A crate of mass 40 kg is pushed up a ramp by a person as shown in the figure below. The person pushes the crate a distance of 14 m as measured along the ramp. Assume the crate moves at constant velocity. Assume the coefficient of kinetic friction between the crate and the ramp is

μK = 0.35.
Angle between the horizontal and the ramp &=30°
Find the work done by gravity on the crate.

I tried to solve this for minutes but i can't find the right answer

To find the work done by gravity on the crate, we need to calculate the gravitational force acting on the crate and then multiply it by the distance the crate is moved.

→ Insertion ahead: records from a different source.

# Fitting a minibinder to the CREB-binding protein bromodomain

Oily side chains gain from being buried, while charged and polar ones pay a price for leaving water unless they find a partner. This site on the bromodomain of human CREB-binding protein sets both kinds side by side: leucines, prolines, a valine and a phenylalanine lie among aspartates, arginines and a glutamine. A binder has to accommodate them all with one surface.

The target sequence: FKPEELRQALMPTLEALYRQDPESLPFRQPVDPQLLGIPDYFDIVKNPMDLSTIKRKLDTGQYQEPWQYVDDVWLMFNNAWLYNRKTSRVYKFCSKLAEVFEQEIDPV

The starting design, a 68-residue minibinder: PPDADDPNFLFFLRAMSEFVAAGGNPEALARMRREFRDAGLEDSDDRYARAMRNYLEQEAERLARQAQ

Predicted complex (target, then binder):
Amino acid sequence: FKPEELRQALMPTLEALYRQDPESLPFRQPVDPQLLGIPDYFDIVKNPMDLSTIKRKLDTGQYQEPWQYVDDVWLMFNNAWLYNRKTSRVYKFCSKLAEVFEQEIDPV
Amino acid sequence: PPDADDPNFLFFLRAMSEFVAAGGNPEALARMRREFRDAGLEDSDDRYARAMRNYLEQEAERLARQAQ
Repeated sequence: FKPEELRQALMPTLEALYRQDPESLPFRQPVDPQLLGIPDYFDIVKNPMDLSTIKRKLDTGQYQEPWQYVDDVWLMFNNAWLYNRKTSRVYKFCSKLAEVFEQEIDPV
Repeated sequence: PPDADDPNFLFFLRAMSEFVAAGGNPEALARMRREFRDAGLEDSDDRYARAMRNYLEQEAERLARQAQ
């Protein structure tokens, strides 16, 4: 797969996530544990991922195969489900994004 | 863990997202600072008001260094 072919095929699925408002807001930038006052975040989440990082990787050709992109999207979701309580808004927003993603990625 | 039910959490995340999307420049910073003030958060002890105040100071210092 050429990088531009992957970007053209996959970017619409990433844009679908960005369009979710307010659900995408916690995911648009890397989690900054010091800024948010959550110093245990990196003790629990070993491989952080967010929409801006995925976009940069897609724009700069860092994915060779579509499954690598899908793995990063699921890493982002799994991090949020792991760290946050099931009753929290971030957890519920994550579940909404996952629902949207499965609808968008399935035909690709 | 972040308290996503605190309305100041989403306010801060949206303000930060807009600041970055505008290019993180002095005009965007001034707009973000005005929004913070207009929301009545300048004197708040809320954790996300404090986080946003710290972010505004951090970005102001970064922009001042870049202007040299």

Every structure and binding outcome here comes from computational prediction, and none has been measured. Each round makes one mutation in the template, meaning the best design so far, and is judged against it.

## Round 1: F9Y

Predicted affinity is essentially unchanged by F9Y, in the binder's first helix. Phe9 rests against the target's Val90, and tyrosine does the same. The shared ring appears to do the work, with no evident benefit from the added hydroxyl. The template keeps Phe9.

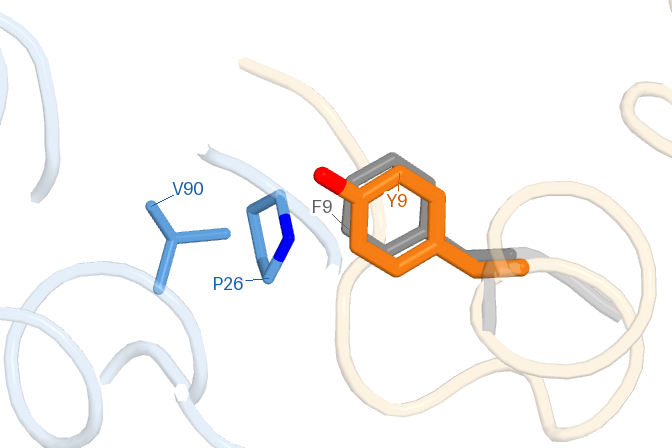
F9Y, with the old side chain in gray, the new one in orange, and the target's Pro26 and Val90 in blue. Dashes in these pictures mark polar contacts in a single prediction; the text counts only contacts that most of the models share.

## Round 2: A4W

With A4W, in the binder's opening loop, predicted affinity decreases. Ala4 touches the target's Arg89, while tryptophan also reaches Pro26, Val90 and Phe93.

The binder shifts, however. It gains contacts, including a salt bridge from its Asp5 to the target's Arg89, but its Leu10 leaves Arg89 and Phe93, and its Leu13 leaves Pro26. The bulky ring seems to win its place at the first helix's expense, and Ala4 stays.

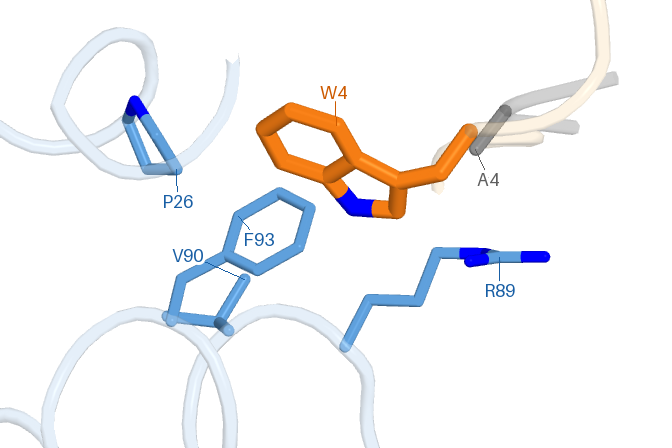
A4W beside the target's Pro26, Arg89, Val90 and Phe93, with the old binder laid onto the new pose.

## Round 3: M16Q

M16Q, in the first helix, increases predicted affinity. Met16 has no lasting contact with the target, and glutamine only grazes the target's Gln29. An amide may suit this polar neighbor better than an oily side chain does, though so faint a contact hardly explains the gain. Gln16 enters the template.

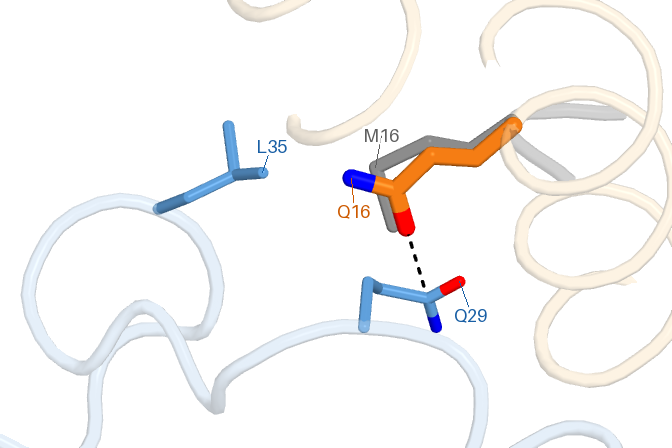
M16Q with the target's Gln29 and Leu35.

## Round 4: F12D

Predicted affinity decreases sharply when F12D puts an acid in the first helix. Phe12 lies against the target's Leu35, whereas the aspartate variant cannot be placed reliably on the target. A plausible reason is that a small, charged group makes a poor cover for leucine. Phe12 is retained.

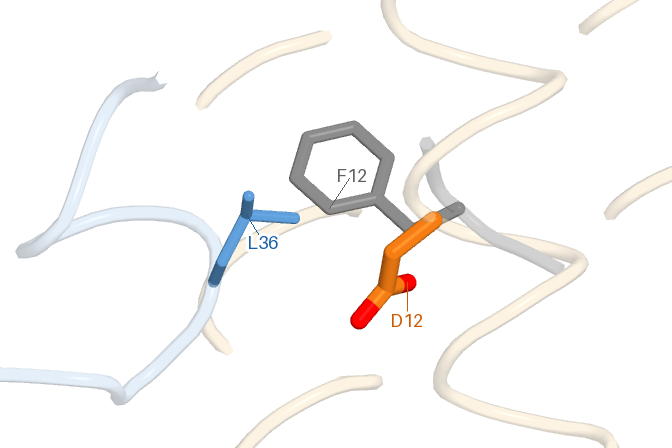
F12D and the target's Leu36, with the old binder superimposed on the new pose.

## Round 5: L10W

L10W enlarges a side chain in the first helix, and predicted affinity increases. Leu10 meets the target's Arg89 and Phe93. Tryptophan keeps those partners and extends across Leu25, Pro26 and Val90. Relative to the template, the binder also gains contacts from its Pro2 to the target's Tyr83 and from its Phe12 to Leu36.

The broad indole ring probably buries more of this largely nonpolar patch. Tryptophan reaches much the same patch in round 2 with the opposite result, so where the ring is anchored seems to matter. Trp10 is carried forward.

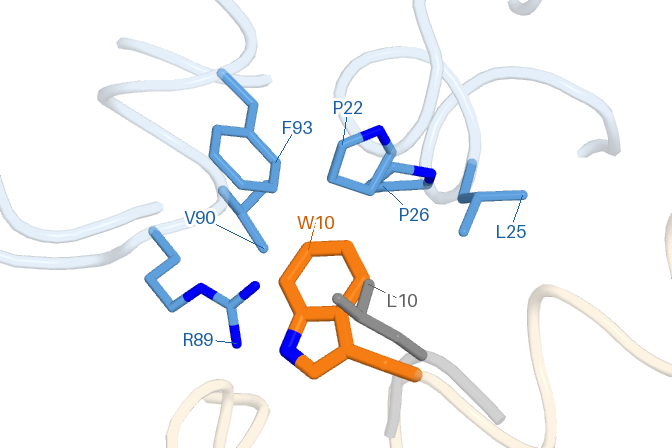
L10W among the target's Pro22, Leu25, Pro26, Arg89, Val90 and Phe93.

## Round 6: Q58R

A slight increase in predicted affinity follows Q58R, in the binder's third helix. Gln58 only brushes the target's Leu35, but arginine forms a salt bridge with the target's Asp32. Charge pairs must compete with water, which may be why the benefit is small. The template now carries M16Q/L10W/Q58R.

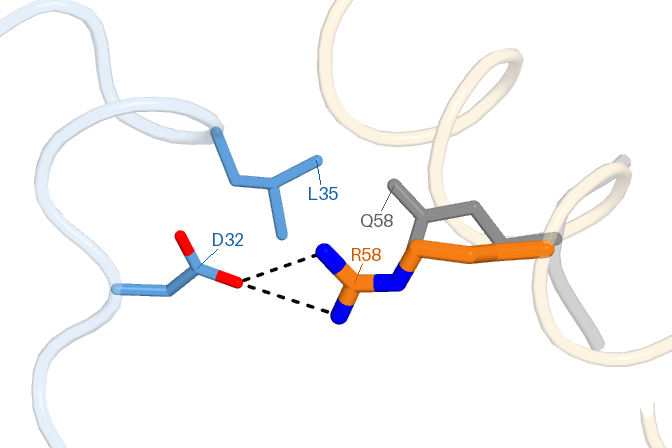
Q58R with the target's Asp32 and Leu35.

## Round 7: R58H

First, let's calculate the gravitational force acting on the crate. The force of gravity can be calculated using the formula:

F_gravity = mass * gravity

Given that the mass of the crate is 40 kg, and the acceleration due to gravity is approximately 9.8 m/s^2, we can calculate the force of gravity:

F_gravity = 40 kg * 9.8 m/s^2 = 392 N

Next, we need to calculate the vertical component of the gravitational force. Since the crate is being pushed up the ramp, only a portion of the gravitational force is acting in the direction of the motion. The vertical component is given by:

F_vertical = F_gravity * sin(theta)

where theta is the angle between the horizontal and the ramp (which is 30° in this case).

F_vertical = 392 N * sin(30°) = 392 N * 0.5 = 196 N

Now, we can calculate the work done by gravity. The work done by a force is given by the formula:

Work = force * distance

Since the crate is being moved a distance of 14 m along the ramp, we can calculate the work done by gravity:

Work = F_vertical * distance = 196 N * 14 m = 2744 J

So, the work done by gravity on the crate is 2744 Joules.